(SOURCE DATA Opens)
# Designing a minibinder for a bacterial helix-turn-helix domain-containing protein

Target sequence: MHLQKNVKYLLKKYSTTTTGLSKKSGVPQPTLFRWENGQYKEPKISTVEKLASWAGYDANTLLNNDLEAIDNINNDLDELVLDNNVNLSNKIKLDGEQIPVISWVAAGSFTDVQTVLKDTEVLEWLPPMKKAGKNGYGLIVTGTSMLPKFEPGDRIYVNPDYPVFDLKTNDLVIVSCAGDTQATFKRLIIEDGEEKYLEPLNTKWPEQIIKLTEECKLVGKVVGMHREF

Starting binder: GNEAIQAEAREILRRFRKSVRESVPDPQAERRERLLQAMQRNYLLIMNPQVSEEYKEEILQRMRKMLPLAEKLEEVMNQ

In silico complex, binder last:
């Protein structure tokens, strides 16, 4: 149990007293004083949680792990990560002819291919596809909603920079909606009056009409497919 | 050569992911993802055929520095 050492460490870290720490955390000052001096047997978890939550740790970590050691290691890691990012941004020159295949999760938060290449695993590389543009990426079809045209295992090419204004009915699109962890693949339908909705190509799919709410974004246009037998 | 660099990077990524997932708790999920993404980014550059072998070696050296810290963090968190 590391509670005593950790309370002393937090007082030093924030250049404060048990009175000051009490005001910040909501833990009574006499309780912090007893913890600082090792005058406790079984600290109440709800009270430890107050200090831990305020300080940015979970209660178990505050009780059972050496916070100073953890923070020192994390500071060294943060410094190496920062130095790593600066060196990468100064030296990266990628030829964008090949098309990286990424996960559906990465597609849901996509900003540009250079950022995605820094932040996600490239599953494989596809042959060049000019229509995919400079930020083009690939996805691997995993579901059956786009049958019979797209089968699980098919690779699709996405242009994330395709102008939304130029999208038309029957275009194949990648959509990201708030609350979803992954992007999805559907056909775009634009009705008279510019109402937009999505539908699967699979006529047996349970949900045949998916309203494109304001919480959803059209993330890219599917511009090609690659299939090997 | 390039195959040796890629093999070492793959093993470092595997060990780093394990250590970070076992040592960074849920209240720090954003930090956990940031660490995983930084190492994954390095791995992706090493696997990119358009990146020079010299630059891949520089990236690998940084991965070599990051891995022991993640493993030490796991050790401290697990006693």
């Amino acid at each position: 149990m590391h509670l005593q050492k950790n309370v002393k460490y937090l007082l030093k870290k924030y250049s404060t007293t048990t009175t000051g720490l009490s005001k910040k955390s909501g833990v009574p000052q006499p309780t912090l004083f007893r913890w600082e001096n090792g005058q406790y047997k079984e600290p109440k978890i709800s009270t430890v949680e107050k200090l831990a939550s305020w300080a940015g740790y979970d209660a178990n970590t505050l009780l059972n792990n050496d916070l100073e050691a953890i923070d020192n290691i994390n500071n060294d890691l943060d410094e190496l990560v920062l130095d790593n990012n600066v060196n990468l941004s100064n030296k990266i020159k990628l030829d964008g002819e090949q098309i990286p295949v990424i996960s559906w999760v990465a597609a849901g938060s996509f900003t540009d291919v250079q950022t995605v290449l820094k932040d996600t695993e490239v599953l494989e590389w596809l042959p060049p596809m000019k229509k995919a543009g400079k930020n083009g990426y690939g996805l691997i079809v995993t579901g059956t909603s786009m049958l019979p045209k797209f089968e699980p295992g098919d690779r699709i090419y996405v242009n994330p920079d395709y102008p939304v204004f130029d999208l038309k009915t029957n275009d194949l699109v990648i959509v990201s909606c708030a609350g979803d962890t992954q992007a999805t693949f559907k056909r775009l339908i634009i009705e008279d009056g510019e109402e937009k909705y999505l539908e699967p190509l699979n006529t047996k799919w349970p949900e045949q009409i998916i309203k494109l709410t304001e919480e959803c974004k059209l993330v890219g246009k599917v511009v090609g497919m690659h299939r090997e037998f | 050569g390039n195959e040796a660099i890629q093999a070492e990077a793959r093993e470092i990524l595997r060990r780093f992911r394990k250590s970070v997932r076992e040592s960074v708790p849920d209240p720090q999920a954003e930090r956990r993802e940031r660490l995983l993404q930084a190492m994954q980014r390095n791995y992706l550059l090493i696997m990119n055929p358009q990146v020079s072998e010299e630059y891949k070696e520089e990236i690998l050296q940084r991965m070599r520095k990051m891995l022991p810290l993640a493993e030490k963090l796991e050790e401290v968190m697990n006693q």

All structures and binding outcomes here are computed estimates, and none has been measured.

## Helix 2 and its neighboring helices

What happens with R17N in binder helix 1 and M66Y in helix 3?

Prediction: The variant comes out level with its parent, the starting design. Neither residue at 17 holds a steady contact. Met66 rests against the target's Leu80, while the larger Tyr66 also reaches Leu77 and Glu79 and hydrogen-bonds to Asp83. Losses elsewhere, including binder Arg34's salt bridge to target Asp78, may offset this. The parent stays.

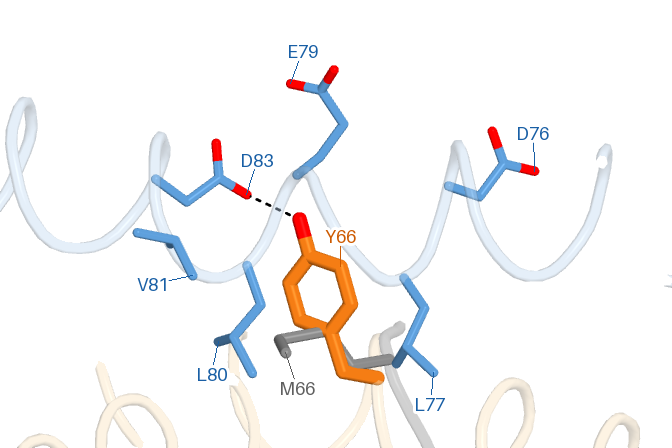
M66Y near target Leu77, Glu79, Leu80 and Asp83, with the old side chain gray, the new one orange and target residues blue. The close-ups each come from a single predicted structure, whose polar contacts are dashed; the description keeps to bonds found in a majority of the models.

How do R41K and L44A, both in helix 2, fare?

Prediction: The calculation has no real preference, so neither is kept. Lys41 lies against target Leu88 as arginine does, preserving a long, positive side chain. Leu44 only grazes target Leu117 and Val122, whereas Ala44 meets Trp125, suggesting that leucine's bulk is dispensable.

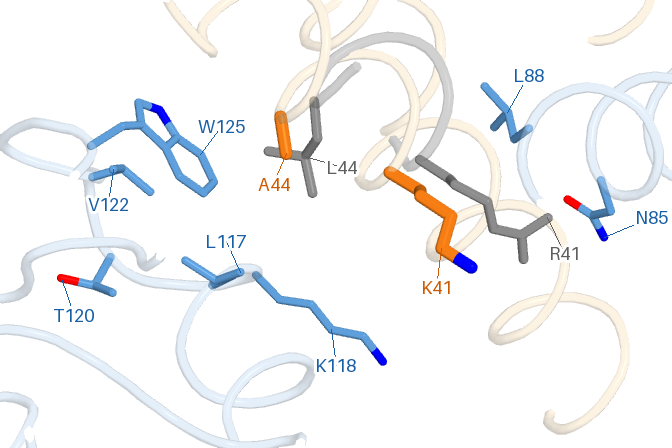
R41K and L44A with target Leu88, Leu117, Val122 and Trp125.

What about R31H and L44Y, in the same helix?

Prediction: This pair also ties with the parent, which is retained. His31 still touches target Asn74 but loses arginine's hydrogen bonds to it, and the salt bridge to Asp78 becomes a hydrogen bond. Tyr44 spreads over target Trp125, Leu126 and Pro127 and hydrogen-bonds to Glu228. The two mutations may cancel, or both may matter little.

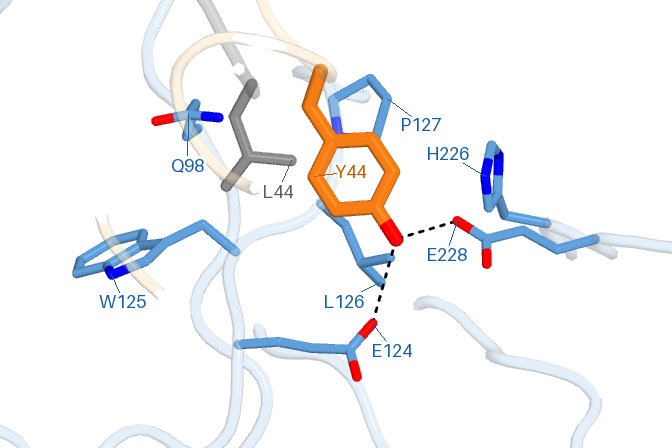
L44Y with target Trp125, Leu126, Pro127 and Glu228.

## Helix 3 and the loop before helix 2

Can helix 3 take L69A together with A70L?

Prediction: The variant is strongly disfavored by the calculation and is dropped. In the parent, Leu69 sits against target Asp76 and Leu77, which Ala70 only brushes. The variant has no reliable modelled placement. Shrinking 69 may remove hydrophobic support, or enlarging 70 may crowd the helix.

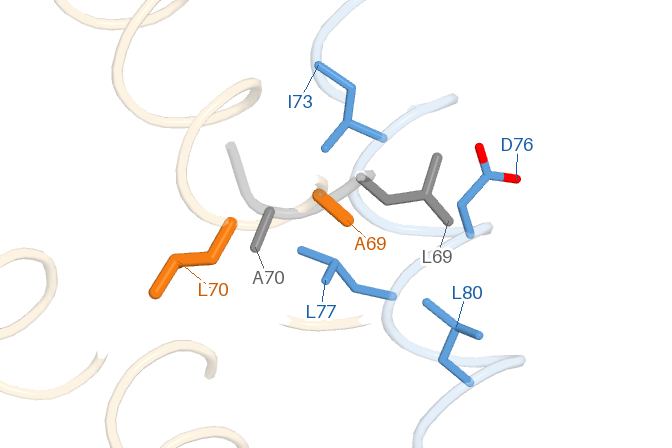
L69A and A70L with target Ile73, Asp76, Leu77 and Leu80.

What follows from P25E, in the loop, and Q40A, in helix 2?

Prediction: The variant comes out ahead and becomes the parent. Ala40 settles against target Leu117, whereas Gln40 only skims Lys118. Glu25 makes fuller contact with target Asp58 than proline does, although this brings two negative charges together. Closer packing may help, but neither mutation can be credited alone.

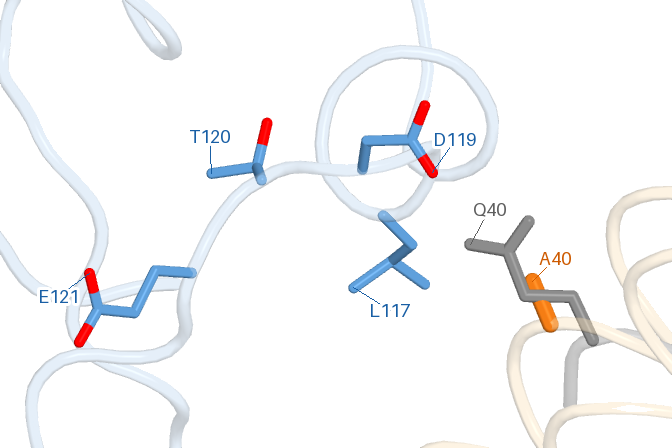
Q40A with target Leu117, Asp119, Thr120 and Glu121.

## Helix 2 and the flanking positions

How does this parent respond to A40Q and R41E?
(SOURCE DATA Closes)
EXERCISE AIM:
Strip out the pictures and quote the remaining data word for word.

WRITTEN ANSWER:
# Designing a minibinder for a bacterial helix-turn-helix domain-containing protein

Target sequence: MHLQKNVKYLLKKYSTTTTGLSKKSGVPQPTLFRWENGQYKEPKISTVEKLASWAGYDANTLLNNDLEAIDNINNDLDELVLDNNVNLSNKIKLDGEQIPVISWVAAGSFTDVQTVLKDTEVLEWLPPMKKAGKNGYGLIVTGTSMLPKFEPGDRIYVNPDYPVFDLKTNDLVIVSCAGDTQATFKRLIIEDGEEKYLEPLNTKWPEQIIKLTEECKLVGKVVGMHREF

Starting binder: GNEAIQAEAREILRRFRKSVRESVPDPQAERRERLLQAMQRNYLLIMNPQVSEEYKEEILQRMRKMLPLAEKLEEVMNQ

In silico complex, binder last:
């Protein structure tokens, strides 16, 4: 149990007293004083949680792990990560002819291919596809909603920079909606009056009409497919 | 050569992911993802055929520095 050492460490870290720490955390000052001096047997978890939550740790970590050691290691890691990012941004020159295949999760938060290449695993590389543009990426079809045209295992090419204004009915699109962890693949339908909705190509799919709410974004246009037998 | 660099990077990524997932708790999920993404980014550059072998070696050296810290963090968190 590391509670005593950790309370002393937090007082030093924030250049404060048990009175000051009490005001910040909501833990009574006499309780912090007893913890600082090792005058406790079984600290109440709800009270430890107050200090831990305020300080940015979970209660178990505050009780059972050496916070100073953890923070020192994390500071060294943060410094190496920062130095790593600066060196990468100064030296990266990628030829964008090949098309990286990424996960559906990465597609849901996509900003540009250079950022995605820094932040996600490239599953494989596809042959060049000019229509995919400079930020083009690939996805691997995993579901059956786009049958019979797209089968699980098919690779699709996405242009994330395709102008939304130029999208038309029957275009194949990648959509990201708030609350979803992954992007999805559907056909775009634009009705008279510019109402937009999505539908699967699979006529047996349970949900045949998916309203494109304001919480959803059209993330890219599917511009090609690659299939090997 | 390039195959040796890629093999070492793959093993470092595997060990780093394990250590970070076992040592960074849920209240720090954003930090956990940031660490995983930084190492994954390095791995992706090493696997990119358009990146020079010299630059891949520089990236690998940084991965070599990051891995022991993640493993030490796991050790401290697990006693």
């Amino acid at each position: 149990m590391h509670l005593q050492k950790n309370v002393k460490y937090l007082l030093k870290k924030y250049s404060t007293t048990t009175t000051g720490l009490s005001k910040k955390s909501g833990v009574p000052q006499p309780t912090l004083f007893r913890w600082e001096n090792g005058q406790y047997k079984e600290p109440k978890i709800s009270t430890v949680e107050k200090l831990a939550s305020w300080a940015g740790y979970d209660a178990n970590t505050l009780l059972n792990n050496d916070l100073e050691a953890i923070d020192n290691i994390n500071n060294d890691l943060d410094e190496l990560v920062l130095d790593n990012n600066v060196n990468l941004s100064n030296k990266i020159k990628l030829d964008g002819e090949q098309i990286p295949v990424i996960s559906w999760v990465a597609a849901g938060s996509f900003t540009d291919v250079q950022t995605v290449l820094k932040d996600t695993e490239v599953l494989e590389w596809l042959p060049p596809m000019k229509k995919a543009g400079k930020n083009g990426y690939g996805l691997i079809v995993t579901g059956t909603s786009m049958l019979p045209k797209f089968e699980p295992g098919d690779r699709i090419y996405v242009n994330p920079d395709y102008p939304v204004f130029d999208l038309k009915t029957n275009d194949l699109v990648i959509v990201s909606c708030a609350g979803d962890t992954q992007a999805t693949f559907k056909r775009l339908i634009i009705e008279d009056g510019e109402e937009k909705y999505l539908e699967p190509l699979n006529t047996k799919w349970p949900e045949q009409i998916i309203k494109l709410t304001e919480e959803c974004k059209l993330v890219g246009k599917v511009v090609g497919m690659h299939r090997e037998f | 050569g390039n195959e040796a660099i890629q093999a070492e990077a793959r093993e470092i990524l595997r060990r780093f992911r394990k250590s970070v997932r076992e040592s960074v708790p849920d209240p720090q999920a954003e930090r956990r993802e940031r660490l995983l993404q930084a190492m994954q980014r390095n791995y992706l550059l090493i696997m990119n055929p358009q990146v020079s072998e010299e630059y891949k070696e520089e990236i690998l050296q940084r991965m070599r520095k990051m891995l022991p810290l993640a493993e030490k963090l796991e050790e401290v968190m697990n006693q």

All structures and binding outcomes here are computed estimates, and none has been measured.

## Helix 2 and its neighboring helices

What happens with R17N in binder helix 1 and M66Y in helix 3?

Prediction: The variant comes out level with its parent, the starting design. Neither residue at 17 holds a steady contact. Met66 rests against the target's Leu80, while the larger Tyr66 also reaches Leu77 and Glu79 and hydrogen-bonds to Asp83. Losses elsewhere, including binder Arg34's salt bridge to target Asp78, may offset this. The parent stays.

M66Y near target Leu77, Glu79, Leu80 and Asp83, with the old side chain gray, the new one orange and target residues blue. The close-ups each come from a single predicted structure, whose polar contacts are dashed; the description keeps to bonds found in a majority of the models.

How do R41K and L44A, both in helix 2, fare?

Prediction: The calculation has no real preference, so neither is kept. Lys41 lies against target Leu88 as arginine does, preserving a long, positive side chain. Leu44 only grazes target Leu117 and Val122, whereas Ala44 meets Trp125, suggesting that leucine's bulk is dispensable.

R41K and L44A with target Leu88, Leu117, Val122 and Trp125.

What about R31H and L44Y, in the same helix?

Prediction: This pair also ties with the parent, which is retained. His31 still touches target Asn74 but loses arginine's hydrogen bonds to it, and the salt bridge to Asp78 becomes a hydrogen bond. Tyr44 spreads over target Trp125, Leu126 and Pro127 and hydrogen-bonds to Glu228. The two mutations may cancel, or both may matter little.

L44Y with target Trp125, Leu126, Pro127 and Glu228.

## Helix 3 and the loop before helix 2

Can helix 3 take L69A together with A70L?

Prediction: The variant is strongly disfavored by the calculation and is dropped. In the parent, Leu69 sits against target Asp76 and Leu77, which Ala70 only brushes. The variant has no reliable modelled placement. Shrinking 69 may remove hydrophobic support, or enlarging 70 may crowd the helix.

L69A and A70L with target Ile73, Asp76, Leu77 and Leu80.

What follows from P25E, in the loop, and Q40A, in helix 2?

Prediction: The variant comes out ahead and becomes the parent. Ala40 settles against target Leu117, whereas Gln40 only skims Lys118. Glu25 makes fuller contact with target Asp58 than proline does, although this brings two negative charges together. Closer packing may help, but neither mutation can be credited alone.

Q40A with target Leu117, Asp119, Thr120 and Glu121.

## Helix 2 and the flanking positions

How does this parent respond to A40Q and R41E?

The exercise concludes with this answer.